La reine Mathilde a également entendu ce message de la part de Fatima et Halima lorsqu'elles ont plaidé pour une participation active, lors de la conférence internationale de Bruxelles. « Nous appelons à une véritable participation des femmes et des filles aux processus de décision. Lorsque sont prises des décisions qui nous concernent vraiment, nous devrions être invitées à la table des discussions ».

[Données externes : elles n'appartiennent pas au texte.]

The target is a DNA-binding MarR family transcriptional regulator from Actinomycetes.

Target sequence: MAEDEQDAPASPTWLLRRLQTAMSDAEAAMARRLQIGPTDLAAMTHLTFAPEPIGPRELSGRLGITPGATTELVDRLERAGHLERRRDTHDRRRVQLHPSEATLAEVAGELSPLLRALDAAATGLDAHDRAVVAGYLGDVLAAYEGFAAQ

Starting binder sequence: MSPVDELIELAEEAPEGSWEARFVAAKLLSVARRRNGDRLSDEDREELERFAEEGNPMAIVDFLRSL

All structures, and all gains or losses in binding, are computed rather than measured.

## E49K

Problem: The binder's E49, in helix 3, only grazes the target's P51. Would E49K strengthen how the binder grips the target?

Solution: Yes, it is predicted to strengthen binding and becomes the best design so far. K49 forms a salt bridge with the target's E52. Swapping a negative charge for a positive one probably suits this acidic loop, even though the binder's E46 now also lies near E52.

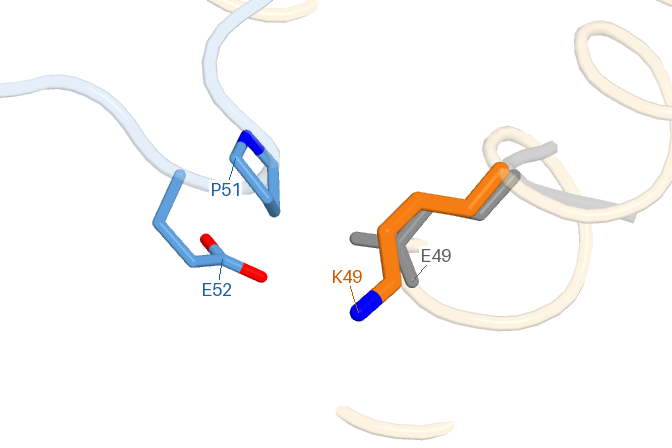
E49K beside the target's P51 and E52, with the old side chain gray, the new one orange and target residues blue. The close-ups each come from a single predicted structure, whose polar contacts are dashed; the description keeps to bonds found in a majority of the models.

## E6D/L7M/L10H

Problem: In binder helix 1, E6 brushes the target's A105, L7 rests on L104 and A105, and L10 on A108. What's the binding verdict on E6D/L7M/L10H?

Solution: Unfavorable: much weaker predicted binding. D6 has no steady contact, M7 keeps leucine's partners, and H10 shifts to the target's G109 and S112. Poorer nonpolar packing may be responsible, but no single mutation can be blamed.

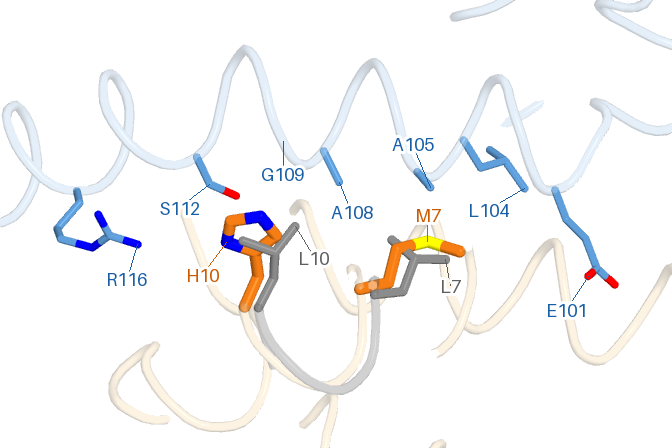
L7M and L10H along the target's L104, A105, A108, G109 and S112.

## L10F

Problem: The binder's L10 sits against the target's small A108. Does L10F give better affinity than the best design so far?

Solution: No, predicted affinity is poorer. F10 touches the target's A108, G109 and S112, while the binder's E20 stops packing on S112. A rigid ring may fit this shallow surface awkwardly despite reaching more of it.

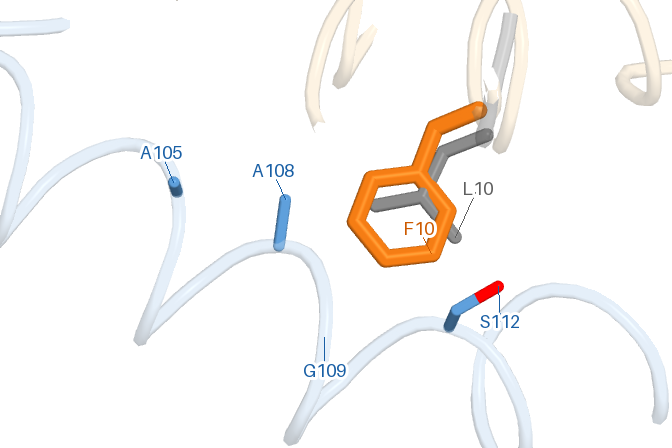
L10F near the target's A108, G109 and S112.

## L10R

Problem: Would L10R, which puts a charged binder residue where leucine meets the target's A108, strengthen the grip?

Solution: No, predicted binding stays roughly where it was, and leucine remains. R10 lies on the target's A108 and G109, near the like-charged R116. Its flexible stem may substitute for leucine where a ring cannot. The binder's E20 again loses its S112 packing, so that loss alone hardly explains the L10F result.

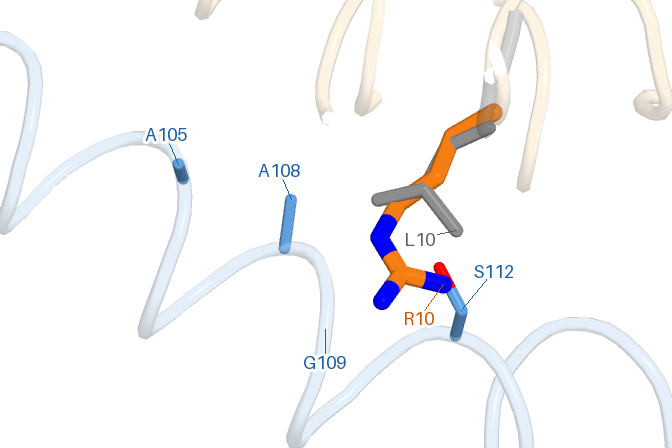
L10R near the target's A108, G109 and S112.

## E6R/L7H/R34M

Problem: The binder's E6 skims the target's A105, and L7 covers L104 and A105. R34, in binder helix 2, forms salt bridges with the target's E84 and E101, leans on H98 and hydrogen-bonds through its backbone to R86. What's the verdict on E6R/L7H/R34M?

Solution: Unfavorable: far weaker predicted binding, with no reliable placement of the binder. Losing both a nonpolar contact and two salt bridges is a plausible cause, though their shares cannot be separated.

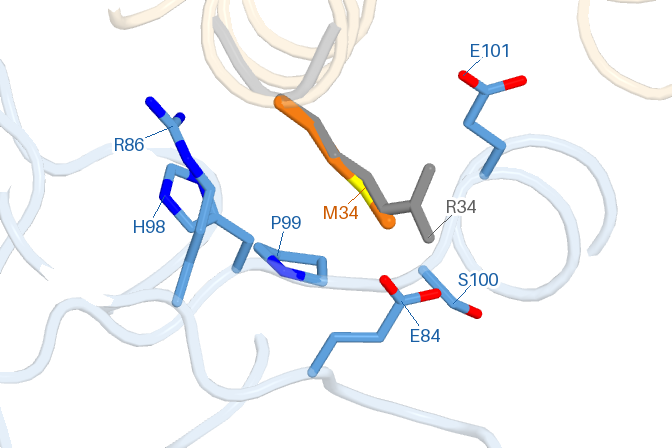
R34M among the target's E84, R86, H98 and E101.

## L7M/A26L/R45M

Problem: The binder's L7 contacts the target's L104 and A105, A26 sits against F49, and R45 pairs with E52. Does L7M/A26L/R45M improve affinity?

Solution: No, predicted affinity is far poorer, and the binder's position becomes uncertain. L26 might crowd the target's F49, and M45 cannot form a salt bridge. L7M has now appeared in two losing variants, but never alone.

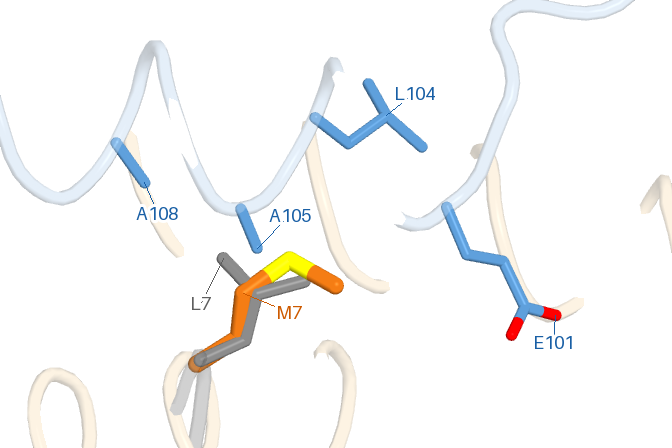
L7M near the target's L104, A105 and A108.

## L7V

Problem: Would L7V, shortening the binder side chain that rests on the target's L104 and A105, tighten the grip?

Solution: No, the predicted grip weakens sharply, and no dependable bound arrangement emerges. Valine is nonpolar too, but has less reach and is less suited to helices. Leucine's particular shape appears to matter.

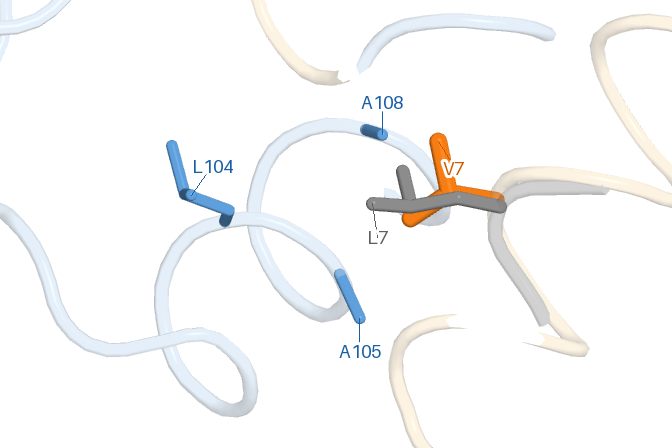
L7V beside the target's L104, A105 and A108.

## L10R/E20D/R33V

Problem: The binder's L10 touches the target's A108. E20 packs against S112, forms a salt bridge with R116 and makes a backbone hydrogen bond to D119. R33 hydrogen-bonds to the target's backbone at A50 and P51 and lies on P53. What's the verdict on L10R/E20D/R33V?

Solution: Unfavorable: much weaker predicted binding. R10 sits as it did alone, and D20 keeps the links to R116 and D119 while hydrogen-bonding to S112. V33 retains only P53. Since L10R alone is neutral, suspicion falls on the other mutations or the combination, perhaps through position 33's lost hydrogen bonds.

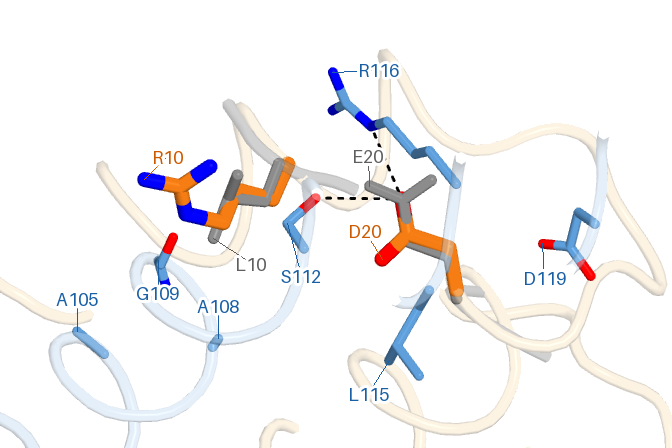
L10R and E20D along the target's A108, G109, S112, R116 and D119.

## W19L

Ineke Adriaens, directrice des programmes internationaux chez Plan International Belgique : « Dans plusieurs pays du Sahel, nous essayons d'autonomiser les filles tant sur le plan social qu'économique, afin qu'elles ne soient pas confrontées à la violence - y compris la violence sexuelle - et qu'elles puissent continuer à aller à l'école. Ce n'est qu'à cette condition qu'elles seront préparées à faire face à l'impact du changement climatique. C'est vrai au Niger, au Mali et au Sénégal, mais c'est tout aussi vrai dans les pays d'autres régions où nous sommes présent·e·s - le Malawi, le Viêt Nam ou la Bolivie, par exemple. Partout, nous constatons l'impact dévastateur spécifique des crises (climatiques) sur les filles ».
Le rapport est disponible sur : https://planinternational.be/fr-be/publications/limpact-du-changement-climatique-sur-les-filles-au-sahel


(*) A propos de la méthodologie : L'étude a été menée en deux phases. Dans une première phase - essentiellement une analyse documentaire - les chercheur·se·s se sont penché·e·s sur 10 pays du Sahel : Burkina Faso, Gambie, Guinée, Cameroun, Mauritanie, Mali, Niger, Nigeria, Sénégal et Tchad. Dans un deuxième temps, 25 jeunes co-chercheuses sont allées à la rencontre de 472 adolescentes (15-17 ans) et jeunes femmes (18-24 ans) dans cinq de ces pays (Nigeria, Niger, Mali, Burkina Faso et Guinée). Elles ont également discuté avec 391 autres personnes pour étayer leurs récits par des photographies (« photovoice »).